2x Barlow Lens: If instead you assemble the parts using the tube, you get a 2x Barlow lens which, when used with the regular supplied eyepiece, increases the Galileoscope’s magnification to 50x. In addition to providing more detailed views of the Moon, Jupiter, and other targets, the Barlow lens will make plain the rings of Saturn. When Galileo looked at 20x to 30x, he couldn’t quite figure out that he was seeing a ringed planet — he described Saturn as “tri-form.”

Optional Accessories (Not Included)

Tripod: As experienced stargazers know, a telescope is only as good as its mounting. Because a telescope gives a highly magnified view, the tiniest vibration looks like a major earthquake in the eyepiece. Even at a relatively modest 25x, the Galileoscope needs to be firmly attached to something stable. Because the instrument is so lightweight, an inexpensive photo tripod — the type you’ll find at most discount stores — should be sufficient. The tripod should have a pan head that moves smoothly in altitude (up-down) and azimuth (left-right), so that you can aim the telescope anywhere in the sky and make small adjustments without jerking things around.

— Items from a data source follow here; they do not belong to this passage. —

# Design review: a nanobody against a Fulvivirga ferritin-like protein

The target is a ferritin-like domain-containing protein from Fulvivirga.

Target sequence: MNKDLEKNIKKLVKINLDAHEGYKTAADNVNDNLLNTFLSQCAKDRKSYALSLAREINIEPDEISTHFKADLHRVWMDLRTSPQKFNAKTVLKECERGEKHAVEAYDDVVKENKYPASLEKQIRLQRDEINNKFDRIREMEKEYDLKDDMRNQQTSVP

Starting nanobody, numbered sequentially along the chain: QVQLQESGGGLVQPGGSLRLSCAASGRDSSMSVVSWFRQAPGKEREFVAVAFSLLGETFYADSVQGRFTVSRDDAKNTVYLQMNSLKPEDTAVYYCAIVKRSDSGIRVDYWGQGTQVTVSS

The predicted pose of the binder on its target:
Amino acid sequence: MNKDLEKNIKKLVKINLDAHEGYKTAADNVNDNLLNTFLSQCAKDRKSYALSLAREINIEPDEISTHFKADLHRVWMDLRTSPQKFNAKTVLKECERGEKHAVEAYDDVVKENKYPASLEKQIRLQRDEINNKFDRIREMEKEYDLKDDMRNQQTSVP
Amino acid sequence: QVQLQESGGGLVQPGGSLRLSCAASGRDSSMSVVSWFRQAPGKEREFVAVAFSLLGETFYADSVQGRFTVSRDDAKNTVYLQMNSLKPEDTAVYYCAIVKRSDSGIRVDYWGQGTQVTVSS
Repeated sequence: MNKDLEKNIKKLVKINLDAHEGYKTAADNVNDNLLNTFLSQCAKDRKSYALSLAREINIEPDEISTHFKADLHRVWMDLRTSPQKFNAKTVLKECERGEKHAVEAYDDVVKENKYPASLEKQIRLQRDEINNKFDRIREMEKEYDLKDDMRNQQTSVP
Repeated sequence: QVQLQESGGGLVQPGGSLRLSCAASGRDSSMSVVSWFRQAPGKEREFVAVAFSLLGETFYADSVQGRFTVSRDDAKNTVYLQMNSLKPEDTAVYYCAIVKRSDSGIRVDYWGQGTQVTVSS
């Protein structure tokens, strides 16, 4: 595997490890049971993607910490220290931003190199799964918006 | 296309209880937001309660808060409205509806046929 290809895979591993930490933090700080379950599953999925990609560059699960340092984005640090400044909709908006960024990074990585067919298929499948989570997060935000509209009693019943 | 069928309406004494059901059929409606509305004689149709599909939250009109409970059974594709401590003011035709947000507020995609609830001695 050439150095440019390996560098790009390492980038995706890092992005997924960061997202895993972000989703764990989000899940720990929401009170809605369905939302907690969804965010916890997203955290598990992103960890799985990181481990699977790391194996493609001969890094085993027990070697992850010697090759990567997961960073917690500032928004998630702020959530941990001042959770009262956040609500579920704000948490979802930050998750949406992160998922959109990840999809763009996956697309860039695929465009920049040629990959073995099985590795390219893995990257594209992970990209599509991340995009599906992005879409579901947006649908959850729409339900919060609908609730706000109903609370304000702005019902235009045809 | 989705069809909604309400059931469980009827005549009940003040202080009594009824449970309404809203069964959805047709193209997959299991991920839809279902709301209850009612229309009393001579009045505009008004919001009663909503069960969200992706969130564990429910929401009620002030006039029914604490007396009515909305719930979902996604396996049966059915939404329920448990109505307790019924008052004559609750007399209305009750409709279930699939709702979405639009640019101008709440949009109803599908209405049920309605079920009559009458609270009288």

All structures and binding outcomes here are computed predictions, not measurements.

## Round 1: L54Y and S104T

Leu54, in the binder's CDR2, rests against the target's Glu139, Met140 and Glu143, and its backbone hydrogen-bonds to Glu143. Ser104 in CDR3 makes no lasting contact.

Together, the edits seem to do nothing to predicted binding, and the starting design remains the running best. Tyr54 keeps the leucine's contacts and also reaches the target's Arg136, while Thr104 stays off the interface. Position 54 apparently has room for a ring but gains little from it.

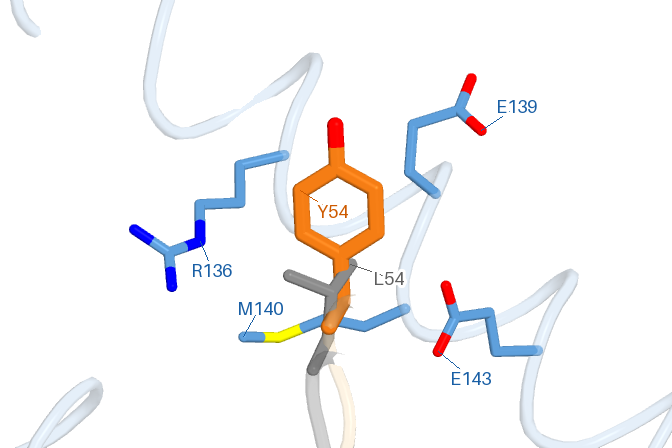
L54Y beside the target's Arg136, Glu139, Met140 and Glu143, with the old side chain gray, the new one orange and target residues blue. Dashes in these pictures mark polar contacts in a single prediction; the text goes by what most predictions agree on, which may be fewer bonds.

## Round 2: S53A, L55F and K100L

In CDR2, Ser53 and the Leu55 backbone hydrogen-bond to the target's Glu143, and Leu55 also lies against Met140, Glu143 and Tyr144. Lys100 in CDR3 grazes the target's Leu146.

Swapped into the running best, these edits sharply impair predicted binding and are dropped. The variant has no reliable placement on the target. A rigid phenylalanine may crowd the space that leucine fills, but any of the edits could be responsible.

Photo tripodThe included ¼-20 mounting nut on the bottom of the Galileoscope will fit any standard photo tripod, and if you already own such a mount, you’re all set. We are not packaging a tripod with the Galileoscope, but you can find suitable models by manufacturers such as Sunpak, Vanguard, Sakar, and Tiffen (Davis & Sanford) on the Internet. We particularly recommend the medium-duty tripod sold by Edmund Scientific and the Celestron photo-video tripod sold by Oceanside Photo & Telescope. Especially if you plan to use the Galileoscope while standing up — sitting in a chair is way more comfortable! — we recommend attaching it to a tripod that extends to a height of at least 60 inches (150 cm). Otherwise, you’ll find it difficult to get your head under the eyepiece when the telescope is pointed high in the sky.

Looking for a cheap alternative to a tripod? Astronomy blogger Shannon Murphy (University of Michigan) has posted detailed instructions for building a cardboard box mount.

Solar Filter: There are several ways to observe the Sun safely with a telescope. One is to use a special-purpose filter that fits over the front opening of the Galileoscope to block all but a minuscule fraction of the Sun’s light (including solar ultraviolet and infrared radiation) and create a safe, comfortably bright image in the eyepiece. If you already own a Galileoscope, you can buy a single, inexpensive 70-mm-diameter solar filter for it from Rainbow Symphony, one of the best-known manufacturers of safe solar filters. If you don’t already own a Galileoscope and want to buy a single kit, Rainbow Symphony sells the kit bundled with a solar filter at an attractive price.